Konjunkturprogramme wie das der Bundesregierung über 500 Millionen Euro gibt es in Hessen nicht. Die Liste aktueller IT-Projekte ist trotzdem lang. Horst Westerfeld, CIO des Landes, hätte auch noch mehr Ideen, sollte es Konjunkturspritzen für die IT in seinem Bundesland geben. Zweiter Teil unserer Serie "Konjunkturpakete im Public Sector".
Horst Westerfeld, CIO des Landes Hessen: "Breitbandtechnologie hilft auch dezentral aufgestellten Verwaltungen."
Horst Westerfeld, CIO des Landes Hessen: "Breitbandtechnologie hilft auch dezentral aufgestellten Verwaltungen."

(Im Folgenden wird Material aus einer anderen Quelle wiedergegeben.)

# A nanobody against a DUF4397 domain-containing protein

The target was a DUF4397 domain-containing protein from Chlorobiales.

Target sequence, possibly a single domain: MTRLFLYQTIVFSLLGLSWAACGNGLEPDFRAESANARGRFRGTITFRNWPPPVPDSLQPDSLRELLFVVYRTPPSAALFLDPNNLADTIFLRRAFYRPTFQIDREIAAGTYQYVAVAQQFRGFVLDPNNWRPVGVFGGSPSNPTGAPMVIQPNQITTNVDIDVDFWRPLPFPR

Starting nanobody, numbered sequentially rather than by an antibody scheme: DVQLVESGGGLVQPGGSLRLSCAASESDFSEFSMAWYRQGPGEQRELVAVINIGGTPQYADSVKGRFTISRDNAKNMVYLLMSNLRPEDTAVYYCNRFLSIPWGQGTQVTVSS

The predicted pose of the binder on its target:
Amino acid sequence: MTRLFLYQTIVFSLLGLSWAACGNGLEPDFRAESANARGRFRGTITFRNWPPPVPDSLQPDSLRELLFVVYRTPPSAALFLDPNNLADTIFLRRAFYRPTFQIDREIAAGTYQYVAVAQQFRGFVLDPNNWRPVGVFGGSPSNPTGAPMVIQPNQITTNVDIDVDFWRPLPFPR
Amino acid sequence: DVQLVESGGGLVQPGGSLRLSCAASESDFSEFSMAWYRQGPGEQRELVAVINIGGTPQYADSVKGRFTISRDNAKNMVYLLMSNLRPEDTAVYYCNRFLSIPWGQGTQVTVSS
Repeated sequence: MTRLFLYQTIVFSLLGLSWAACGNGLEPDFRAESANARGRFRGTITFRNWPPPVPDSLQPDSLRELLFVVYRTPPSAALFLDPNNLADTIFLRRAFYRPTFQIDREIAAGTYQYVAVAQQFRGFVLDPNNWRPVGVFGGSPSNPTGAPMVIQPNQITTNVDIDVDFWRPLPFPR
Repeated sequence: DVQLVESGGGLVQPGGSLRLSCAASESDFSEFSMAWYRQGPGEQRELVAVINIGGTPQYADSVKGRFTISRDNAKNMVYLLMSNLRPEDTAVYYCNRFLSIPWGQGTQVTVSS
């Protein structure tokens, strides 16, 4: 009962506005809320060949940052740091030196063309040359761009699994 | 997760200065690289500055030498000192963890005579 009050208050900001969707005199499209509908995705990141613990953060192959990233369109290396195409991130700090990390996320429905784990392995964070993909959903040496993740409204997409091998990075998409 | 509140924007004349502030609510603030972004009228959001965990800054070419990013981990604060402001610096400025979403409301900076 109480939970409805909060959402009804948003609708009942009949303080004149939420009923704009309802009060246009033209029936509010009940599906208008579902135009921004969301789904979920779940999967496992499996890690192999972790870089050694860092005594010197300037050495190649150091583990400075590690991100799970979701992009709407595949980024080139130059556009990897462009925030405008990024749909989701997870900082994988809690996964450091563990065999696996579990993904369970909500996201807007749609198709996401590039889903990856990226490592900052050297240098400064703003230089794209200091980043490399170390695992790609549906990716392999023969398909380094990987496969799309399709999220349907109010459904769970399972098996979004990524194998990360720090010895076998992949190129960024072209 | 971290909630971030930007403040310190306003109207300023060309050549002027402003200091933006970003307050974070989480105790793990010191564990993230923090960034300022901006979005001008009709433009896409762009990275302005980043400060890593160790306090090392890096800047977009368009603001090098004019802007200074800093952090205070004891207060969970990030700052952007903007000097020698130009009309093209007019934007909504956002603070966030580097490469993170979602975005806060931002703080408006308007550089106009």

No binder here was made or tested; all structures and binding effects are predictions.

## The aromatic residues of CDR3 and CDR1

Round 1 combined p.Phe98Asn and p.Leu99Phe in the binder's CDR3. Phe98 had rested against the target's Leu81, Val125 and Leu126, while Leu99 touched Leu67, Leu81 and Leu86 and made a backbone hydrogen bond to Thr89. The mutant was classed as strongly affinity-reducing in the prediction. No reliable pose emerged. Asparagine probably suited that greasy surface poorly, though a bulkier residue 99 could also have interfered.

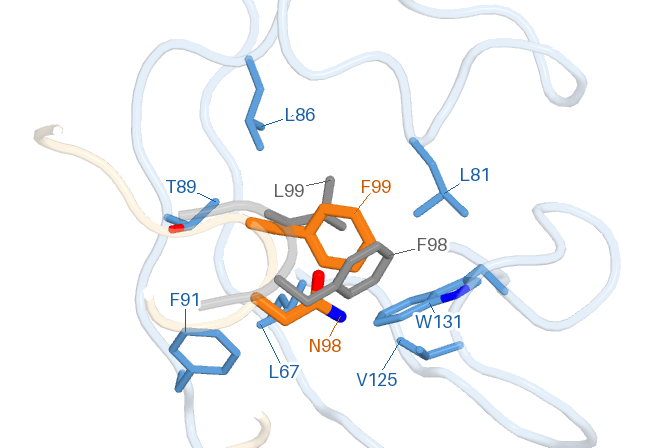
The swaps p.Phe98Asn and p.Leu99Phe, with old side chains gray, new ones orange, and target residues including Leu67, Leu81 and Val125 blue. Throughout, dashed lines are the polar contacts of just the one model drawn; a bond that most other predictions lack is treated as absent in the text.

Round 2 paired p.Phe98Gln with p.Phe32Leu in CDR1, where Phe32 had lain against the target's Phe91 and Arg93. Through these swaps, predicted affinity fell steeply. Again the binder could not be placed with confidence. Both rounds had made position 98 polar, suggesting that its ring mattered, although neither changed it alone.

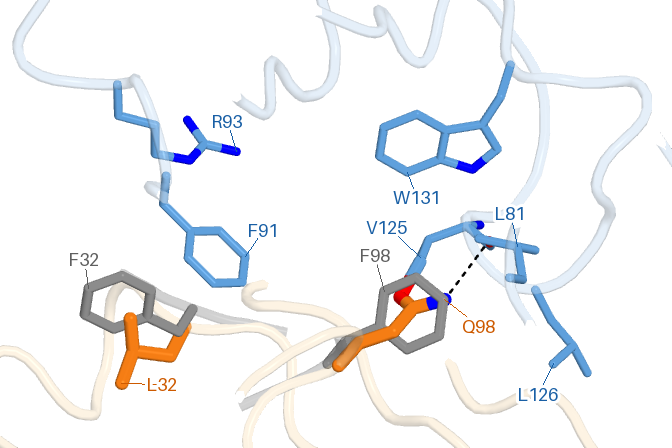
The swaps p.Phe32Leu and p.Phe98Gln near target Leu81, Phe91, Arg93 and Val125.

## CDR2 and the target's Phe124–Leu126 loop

Inwieweit partizipiert das Land Hessen am Investitionsprogramm der Bundesregierung?

Ich finde im Programm nichts, was den Ländern direkt oder indirekt zugute kommt. Es ist schön zu hören, dass die Ressorts des Bundes davon profitieren, etwa im Bereich "Green IT" oder bei der Erneuerung von Rechenzentren. Ich begrüße es auch, dass der Bund im Bereich Sicherheit mehr unternimmt und die Netze des Bundes modernisiert. Aber direkte Auswirkungen des Programms auf unser Land? Nein.

Planen Sie in Hessen vergleichbare Investitionen?

Im Konjunkturprogramm II sind IT-Investitionen ausgenommen, und insofern wird es im Rahmen dieses Programms keine speziellen Projekte geben. Das gilt zum Beispiel auch für Infrastrukturmaßnahmen in Ländern und Kommunen. Deswegen wird auf Europaebene und von einigen im Land schon vom Konjunkturprogramm III gesprochen, in dessen Rahmen man auch in den Ländern und Kommunen einiges für die IT tun könnte. Das würde ich begrüßen. Nehmen wir zum Beispiel die Breitbandtechnologie. Die hilft nicht nur Unternehmen und Bürgern, sondern auch dezentral aufgestellten Verwaltungen, Kommunen, Schulen, Feuerwehren ... Hier gibt es unterschiedliche Prioritäten. Der EU-Gipfel setzt auf Breitbandverkabelung, auch die Bundesregierung hat ein solches Programm. Beide sind aber eher langfristig angelegt und werden daher kurzfristig kaum helfen.

Aber der EU-Gipfel Anfang März hat unter anderem Investitionen in die Breitbandvernetzung beschlossen.

Es wäre schön, wenn das auch kurzfristig umgesetzt würde. Die Haushaltsplanung für 2009 ist ja schon gelaufen und man müsste relativ schnell aktiv werden, um wenigstens in 2010 etwas Konkretes vorweisen zu können.

Für dieses Jahr spielen diese Investitionsentscheidungen also keine Rolle?

Es gibt einen Bundes-Katalog mit 15 Maßnahmen. Da ist aber nur sehr verhalten davon die Rede, wann und wie man da was bekommt. Also: Ich begrüße das Paket und hoffe, dass tatsächlich bald mit der Umsetzung begonnen wird.